11-16-2016, 01:06 PM
(This post was last modified: 11-16-2016, 01:07 PM by Eric the Green.)
(11-16-2016, 12:31 PM)Warren Dew Wrote:If Trump is not the establishment choice, then he is worse than any establishment choice. Hitler was not the establishment choice when he ran either. Being the establishment choice or not is not the sole basis for judging a candidate, unless you are being irrational, which clearly many voters in 2016 were.(11-16-2016, 11:51 AM)pbrower2a Wrote:(11-15-2016, 04:32 PM)Odin Wrote: Scared, desperate people are easy prey for demagogues promising easy solutions, scapegoats, and a return to the "good old days". The blame falls on the Dems for not putting forward a populist message to counter Trump's BS.
But there is no all-powerful Party boss in either party deciding who can run and who must not. The alleged Establishment of the GOP would have rather had Mitt Romney, who is much less abrasive and more likely to make deals. Guess where that went? Romney did not run.
The establishment choice this time around was Jeb Bush. Fortunately the Republican primary voters realized that Bush v Clinton was not what the electorate was looking for, even if Democratic primary voters did not.
Quote:Quote:I would feel far better knowing that Mitt Romney were President-elect. Disappointed that my side lost -- but much would be safe that is in gross peril now. I might contrast Donald trump from the primaries and say "at least we did not get that".
Pity he wasn't elected in 2012, eh? Romney would have been a great president.
Quote:Throughout most of the twentieth century, economic growth corresponded with improving lives for working people. Strong unions forced wages to keep pace with increases in productivity; that kept consumption high. (Don't blame imports; the material objects imported are now far less important than the services that one pays for to make those objects valuable. Ask yourself whether you have spent more on cable television than on the television sets that you have watched cable TV on. Ask yourself whether you have paid more on a cell phone than you can expect to pay for cell phone access or for your computer than for the Internet access).
What kept wages high was limited immigration. Once the floodgates were opened, wages plummeted.

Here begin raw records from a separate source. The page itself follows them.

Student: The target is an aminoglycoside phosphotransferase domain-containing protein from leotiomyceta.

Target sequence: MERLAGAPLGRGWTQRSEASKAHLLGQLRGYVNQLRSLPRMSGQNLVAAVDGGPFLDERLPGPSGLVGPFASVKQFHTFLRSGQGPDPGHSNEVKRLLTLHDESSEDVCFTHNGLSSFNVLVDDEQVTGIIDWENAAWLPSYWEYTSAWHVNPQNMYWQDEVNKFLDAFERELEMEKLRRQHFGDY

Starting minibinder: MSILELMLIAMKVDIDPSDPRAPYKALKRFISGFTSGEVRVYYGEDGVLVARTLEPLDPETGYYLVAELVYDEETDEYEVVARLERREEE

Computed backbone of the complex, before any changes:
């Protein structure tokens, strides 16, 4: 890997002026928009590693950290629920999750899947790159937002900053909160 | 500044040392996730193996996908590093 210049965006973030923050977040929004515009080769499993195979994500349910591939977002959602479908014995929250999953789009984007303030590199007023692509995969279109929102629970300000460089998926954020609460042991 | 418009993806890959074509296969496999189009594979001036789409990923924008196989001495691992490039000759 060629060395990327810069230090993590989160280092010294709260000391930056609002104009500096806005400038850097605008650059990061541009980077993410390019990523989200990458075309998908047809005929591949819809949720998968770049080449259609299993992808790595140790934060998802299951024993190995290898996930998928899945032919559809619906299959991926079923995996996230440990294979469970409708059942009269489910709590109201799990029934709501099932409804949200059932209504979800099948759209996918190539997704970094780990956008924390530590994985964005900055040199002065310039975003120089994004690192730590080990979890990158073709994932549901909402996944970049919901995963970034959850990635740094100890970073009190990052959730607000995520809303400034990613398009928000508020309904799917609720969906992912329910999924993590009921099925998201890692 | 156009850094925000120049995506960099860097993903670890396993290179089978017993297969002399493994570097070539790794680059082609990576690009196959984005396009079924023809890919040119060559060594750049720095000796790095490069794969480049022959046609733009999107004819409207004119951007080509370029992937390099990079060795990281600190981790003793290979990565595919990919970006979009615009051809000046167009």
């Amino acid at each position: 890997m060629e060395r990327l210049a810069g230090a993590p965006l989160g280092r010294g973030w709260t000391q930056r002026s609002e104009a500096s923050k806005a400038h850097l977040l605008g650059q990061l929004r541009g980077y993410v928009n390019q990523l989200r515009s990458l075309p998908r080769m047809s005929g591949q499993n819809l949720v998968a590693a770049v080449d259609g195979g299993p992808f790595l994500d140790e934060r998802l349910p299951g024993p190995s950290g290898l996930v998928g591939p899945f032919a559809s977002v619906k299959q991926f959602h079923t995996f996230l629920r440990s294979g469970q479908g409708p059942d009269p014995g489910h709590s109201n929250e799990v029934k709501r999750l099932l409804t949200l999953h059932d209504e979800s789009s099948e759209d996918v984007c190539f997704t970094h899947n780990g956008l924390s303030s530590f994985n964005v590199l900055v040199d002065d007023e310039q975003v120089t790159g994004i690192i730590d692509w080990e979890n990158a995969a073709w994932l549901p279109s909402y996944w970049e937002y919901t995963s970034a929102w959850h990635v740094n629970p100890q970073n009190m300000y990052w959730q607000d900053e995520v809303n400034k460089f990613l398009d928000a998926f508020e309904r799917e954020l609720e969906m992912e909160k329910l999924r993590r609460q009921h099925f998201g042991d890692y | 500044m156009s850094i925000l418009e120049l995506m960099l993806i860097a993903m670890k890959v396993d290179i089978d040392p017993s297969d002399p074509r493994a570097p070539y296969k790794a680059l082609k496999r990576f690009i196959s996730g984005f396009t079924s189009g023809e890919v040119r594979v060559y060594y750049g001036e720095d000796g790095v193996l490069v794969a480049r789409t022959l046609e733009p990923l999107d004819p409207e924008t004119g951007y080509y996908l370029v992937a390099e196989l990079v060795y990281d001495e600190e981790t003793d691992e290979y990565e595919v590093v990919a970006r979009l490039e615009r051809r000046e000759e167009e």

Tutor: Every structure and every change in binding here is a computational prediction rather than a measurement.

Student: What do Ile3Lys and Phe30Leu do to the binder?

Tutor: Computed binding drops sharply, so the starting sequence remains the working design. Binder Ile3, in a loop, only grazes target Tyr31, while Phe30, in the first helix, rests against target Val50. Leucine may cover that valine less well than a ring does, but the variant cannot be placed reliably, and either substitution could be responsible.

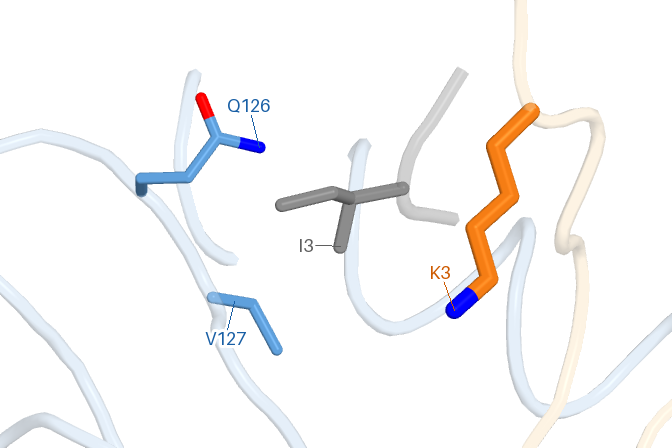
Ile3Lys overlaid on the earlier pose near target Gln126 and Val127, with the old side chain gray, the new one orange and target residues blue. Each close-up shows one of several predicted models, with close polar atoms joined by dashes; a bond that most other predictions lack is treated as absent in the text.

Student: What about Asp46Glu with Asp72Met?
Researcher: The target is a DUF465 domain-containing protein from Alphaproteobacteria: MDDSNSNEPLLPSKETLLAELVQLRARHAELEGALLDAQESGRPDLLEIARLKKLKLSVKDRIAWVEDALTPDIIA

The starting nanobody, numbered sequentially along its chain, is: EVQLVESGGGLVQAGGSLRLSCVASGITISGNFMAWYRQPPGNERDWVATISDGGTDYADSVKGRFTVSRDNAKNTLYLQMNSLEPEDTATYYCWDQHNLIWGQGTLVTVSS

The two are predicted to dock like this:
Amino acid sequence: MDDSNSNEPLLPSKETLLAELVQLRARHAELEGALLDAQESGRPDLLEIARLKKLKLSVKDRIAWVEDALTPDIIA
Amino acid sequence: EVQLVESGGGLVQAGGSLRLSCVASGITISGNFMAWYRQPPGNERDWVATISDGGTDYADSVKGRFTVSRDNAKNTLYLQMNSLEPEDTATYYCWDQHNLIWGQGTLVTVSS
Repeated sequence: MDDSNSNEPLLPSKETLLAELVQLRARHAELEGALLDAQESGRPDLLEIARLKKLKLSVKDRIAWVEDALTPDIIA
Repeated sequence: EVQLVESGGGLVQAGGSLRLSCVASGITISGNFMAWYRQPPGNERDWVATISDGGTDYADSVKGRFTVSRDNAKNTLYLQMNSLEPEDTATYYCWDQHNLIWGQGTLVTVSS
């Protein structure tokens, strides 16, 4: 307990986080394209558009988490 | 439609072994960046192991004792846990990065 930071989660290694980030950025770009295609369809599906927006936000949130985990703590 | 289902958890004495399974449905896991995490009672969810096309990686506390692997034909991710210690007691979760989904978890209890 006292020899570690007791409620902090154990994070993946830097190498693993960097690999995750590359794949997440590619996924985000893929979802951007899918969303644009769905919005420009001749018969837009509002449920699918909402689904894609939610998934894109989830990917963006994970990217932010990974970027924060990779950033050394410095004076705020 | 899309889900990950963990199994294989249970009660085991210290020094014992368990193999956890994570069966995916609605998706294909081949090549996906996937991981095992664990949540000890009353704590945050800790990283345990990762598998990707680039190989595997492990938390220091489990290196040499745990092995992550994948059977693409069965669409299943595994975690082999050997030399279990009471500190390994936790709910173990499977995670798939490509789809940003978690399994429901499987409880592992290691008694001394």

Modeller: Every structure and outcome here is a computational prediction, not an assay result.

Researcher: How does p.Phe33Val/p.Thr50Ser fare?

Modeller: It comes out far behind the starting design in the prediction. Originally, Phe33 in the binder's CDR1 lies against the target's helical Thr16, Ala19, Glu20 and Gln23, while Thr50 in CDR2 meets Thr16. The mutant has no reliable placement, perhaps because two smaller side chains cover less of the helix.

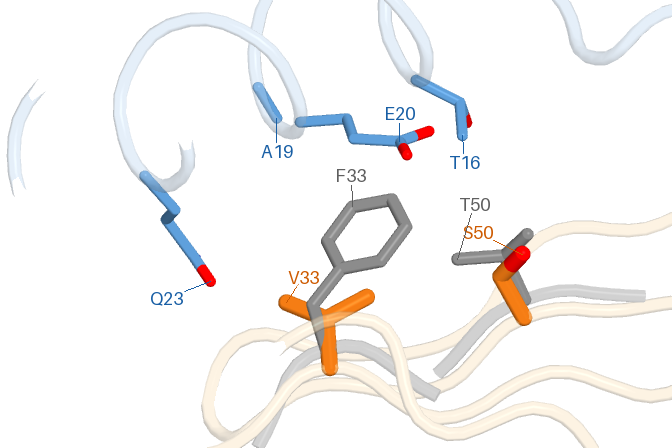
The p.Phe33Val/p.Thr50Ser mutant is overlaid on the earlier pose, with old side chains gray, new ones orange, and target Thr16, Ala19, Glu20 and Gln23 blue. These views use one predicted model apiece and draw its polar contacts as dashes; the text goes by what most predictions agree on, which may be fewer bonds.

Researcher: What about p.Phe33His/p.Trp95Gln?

No, higher population is a net positive for economic growth. The market is larger, so business increases, wages rise. What helped to keep wages low was flattening the minimum wage as Reagan-Bush and Bush did, along with the other trickle-down policies, including the decline of unions. Kennedy opened immigration; that's not when wages started to go flat and decline relative to inflation. Reagan did that; the record is clear.